Client: Jill Thompson, age 50, Accountant, divorced
Children: Dorothy, age 14
Jill's parents: Mother, age 78, terminally ill; father, deceased
Financial Data
Primary residence (Jill's).............................................................................$500,000
Mortgage on primary residence............................................................ .$305,000
Cash account (Jill).............................................................................................$6,000
Cash account (Mother)...................................................................................$1,000
Jill's 401(k)................................................................................................ ..$125,000
Jill's IRA............................................................................................................$50,000
Jill's investment account...............................................................................$75,000
Jill's automobile.............................................................................................$24,000
Jill's credit card debt......................................................................................$18,000
Income/Expense Data
Jill's income......................................................................................................$125,000
Jill's investment income.....................................................................................$6,500
Child Support for Dorothy (monthly)..............................................................$1,000
Family monthly expenses (excluding mortgage & taxes)..............................$7,500
Other Pertinent Information
· Jill has been divorced from Dorothy's father for five years.
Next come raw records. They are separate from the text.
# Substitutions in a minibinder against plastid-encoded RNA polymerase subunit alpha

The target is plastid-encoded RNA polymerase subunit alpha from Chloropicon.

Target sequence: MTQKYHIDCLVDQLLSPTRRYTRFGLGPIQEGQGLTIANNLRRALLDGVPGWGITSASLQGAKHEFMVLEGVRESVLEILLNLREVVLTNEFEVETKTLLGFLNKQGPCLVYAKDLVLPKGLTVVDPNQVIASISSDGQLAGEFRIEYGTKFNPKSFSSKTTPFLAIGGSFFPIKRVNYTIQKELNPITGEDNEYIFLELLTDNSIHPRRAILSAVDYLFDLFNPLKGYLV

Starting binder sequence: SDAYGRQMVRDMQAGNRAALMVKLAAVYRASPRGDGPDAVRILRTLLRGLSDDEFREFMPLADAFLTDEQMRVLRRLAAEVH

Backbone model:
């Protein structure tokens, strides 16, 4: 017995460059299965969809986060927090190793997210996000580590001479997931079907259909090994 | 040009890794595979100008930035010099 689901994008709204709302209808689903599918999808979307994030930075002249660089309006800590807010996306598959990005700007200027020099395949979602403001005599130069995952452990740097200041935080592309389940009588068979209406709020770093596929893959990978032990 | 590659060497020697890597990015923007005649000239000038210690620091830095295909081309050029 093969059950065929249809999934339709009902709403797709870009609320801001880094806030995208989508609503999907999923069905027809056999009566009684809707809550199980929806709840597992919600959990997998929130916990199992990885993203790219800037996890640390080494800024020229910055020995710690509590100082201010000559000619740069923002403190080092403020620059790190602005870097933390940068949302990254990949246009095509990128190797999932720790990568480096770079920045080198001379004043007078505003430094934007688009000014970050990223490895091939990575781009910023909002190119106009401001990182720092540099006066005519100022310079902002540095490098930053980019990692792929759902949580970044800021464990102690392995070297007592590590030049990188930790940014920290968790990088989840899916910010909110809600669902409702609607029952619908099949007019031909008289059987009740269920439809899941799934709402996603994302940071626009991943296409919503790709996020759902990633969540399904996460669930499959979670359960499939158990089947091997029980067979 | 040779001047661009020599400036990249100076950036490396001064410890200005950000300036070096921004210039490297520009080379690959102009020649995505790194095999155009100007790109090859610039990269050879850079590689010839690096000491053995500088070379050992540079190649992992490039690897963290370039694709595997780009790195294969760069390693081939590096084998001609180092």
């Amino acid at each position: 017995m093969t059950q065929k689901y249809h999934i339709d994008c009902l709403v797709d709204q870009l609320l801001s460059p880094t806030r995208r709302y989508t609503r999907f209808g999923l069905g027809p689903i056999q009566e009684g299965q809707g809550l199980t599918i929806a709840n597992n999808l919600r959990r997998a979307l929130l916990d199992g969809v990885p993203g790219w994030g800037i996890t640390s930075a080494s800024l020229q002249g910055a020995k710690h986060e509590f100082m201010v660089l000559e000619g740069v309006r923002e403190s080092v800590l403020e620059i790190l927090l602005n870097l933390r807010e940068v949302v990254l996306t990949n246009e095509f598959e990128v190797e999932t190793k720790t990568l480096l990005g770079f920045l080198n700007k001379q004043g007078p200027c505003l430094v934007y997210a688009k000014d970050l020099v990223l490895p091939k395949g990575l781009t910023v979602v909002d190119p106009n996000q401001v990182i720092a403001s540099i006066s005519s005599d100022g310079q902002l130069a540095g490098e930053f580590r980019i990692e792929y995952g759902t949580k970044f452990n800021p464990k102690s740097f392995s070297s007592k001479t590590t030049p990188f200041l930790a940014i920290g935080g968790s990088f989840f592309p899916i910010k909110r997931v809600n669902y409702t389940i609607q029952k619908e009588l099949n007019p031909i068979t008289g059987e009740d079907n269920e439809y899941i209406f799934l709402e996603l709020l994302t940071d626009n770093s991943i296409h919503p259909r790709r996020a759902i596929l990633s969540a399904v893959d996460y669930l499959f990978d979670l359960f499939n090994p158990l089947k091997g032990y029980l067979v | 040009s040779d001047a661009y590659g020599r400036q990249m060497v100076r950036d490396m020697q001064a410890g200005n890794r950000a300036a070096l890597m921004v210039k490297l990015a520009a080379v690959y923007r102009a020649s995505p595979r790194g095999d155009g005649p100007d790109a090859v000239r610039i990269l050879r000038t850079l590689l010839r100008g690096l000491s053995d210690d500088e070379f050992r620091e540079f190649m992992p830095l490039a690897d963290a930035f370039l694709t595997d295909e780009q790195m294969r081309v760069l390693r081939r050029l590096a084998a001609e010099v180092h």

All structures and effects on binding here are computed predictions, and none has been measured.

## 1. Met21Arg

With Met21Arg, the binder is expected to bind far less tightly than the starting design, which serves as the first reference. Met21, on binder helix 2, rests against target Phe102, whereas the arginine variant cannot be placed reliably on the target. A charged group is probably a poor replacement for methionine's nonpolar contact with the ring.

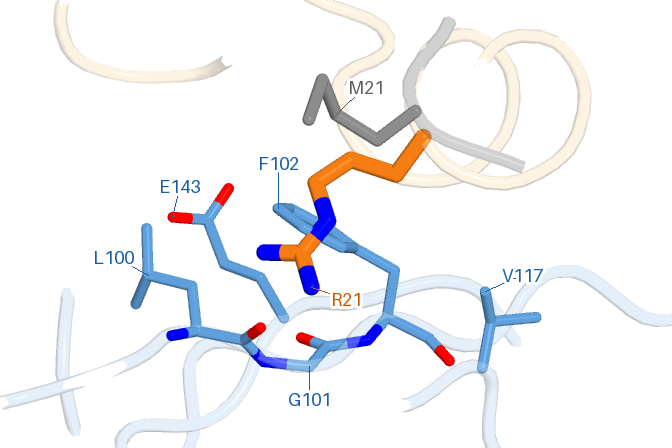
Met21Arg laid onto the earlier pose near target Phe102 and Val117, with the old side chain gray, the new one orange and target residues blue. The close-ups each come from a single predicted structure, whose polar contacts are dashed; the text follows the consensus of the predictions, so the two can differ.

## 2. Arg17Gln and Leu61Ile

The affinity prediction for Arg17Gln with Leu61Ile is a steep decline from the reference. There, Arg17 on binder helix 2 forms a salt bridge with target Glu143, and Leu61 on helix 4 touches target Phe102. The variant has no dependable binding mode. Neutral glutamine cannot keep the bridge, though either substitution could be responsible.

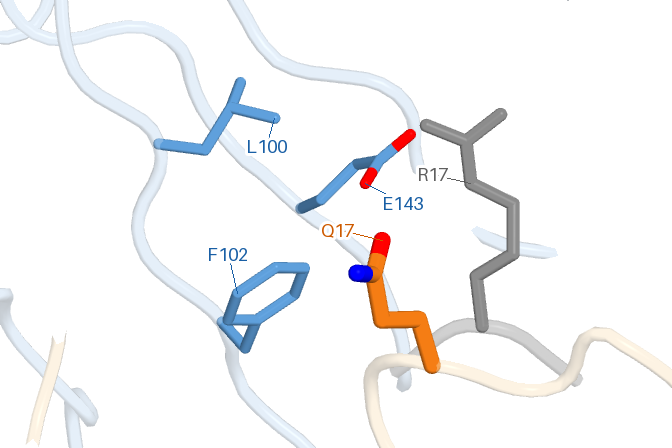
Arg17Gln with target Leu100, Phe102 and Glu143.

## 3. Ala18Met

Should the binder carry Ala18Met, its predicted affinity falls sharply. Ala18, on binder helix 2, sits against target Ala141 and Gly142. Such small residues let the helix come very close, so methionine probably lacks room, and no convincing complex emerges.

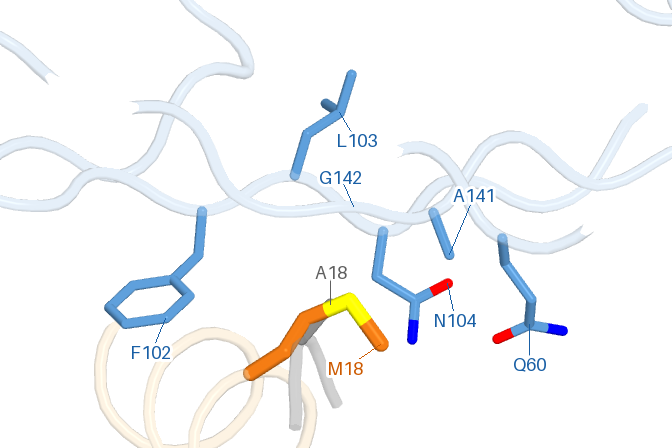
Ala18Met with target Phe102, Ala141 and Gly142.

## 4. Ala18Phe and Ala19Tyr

· Jill's mother is in a nursing home and is terminally ill. She is expected to live only 2-4 months. She has no remaining assets besides her small bank account and is currently on Medicaid.
· Jill owns a $500,000 term life insurance policy on her mother (it was given to Jill six years ago by her mother) and she has named herself as beneficiary.
· Jill has a will that leaves everything outright to Dorothy. She has a power-of-attorney and health care power-of-attorney that names her mother as attorney-in-fact.
· Jill's mother has a will that leaves everything to Jill and a power-of-attorney and health care power-of-attorney that names Jill as attorney-in-fact with no successor.
· Jill states that she is extremely conservative and her investment account is almost entirely invested in fixed income investments.
· Jill contributes $12,000 each year to her 401(k). She wants to contribute the maximum.
· Dorothy is the beneficiary of Jill's 401(k).
· Jill has a $500,000 20-year term life insurance that she took out three years ago; Dorothy is the beneficiary.
· Jill has a disability insurance policy paid by her employer that provides 60% of her income up to a maximum of $7,000/month; the policy has a 90-day elimination period and provides benefits until age 67; the policy provides benefits if Jill is unable to perform the duties of any occupation for which she is reasonably qualified by education, training, and experience.
· The primary residence mortgage is a 30-year fixed loan and was taken out 1 year ago at 4.75%. $100,000 of these proceeds were part of a cash-out refinance that was spent on high quality medical treatment for her mother last year while Jill was fully supporting her mother.
· Jill is currently paying a 20.99% annual interest rate on her credit card debt.